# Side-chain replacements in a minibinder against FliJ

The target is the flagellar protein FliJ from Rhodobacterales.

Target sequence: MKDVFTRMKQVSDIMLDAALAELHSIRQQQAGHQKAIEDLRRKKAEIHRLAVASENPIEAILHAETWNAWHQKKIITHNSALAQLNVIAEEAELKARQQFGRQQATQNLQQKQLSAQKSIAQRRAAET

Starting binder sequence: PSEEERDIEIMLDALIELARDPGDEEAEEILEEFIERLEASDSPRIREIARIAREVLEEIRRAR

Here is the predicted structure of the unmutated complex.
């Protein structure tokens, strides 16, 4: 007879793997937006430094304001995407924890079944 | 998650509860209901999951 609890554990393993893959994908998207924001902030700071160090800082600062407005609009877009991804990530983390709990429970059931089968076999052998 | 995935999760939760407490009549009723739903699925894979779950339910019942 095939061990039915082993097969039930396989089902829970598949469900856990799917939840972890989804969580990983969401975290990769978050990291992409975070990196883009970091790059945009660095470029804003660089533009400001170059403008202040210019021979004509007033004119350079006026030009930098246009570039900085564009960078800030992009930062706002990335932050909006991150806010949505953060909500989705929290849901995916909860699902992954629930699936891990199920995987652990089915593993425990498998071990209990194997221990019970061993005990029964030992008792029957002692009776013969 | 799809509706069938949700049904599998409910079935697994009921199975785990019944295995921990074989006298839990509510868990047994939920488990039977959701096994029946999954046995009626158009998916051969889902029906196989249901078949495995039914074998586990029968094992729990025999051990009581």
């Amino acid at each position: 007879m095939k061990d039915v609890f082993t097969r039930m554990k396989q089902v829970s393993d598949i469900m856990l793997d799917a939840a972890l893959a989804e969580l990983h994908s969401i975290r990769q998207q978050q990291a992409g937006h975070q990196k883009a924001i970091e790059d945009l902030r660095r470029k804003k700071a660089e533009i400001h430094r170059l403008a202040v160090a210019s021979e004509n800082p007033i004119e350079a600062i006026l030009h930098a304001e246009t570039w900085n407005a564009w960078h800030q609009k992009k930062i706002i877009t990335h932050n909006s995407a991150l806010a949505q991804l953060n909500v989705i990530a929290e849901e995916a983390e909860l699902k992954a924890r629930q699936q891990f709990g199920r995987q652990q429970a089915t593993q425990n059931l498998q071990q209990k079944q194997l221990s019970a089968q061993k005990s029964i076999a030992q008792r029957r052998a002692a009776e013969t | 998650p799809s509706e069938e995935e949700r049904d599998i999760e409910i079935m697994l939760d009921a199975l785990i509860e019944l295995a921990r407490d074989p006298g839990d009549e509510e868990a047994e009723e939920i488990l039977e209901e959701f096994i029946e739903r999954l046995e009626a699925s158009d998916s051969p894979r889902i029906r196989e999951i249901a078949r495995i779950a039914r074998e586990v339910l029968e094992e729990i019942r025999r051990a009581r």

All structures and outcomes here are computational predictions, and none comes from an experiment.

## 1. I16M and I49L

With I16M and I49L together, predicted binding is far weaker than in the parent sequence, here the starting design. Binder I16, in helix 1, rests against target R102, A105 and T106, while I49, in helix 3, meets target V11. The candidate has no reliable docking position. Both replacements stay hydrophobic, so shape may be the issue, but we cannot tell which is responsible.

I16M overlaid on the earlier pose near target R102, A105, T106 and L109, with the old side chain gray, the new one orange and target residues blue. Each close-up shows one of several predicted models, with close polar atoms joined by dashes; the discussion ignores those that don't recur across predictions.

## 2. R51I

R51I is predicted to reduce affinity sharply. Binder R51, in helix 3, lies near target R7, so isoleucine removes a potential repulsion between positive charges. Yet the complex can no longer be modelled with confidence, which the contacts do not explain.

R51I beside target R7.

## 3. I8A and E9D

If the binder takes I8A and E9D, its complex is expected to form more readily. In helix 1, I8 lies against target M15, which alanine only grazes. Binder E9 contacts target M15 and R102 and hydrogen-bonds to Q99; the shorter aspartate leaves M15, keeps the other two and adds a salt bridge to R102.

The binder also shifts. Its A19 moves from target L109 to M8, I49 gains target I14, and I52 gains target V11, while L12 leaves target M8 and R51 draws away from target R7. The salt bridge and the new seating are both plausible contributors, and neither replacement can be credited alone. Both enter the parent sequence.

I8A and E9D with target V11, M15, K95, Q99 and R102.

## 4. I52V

> **Problem details**
Print precisely the lines from the one with "I8A and E9D with" through the end of the data above, adding nothing.

> **Written response**
I8A and E9D with target V11, M15, K95, Q99 and R102.

## 4. I52V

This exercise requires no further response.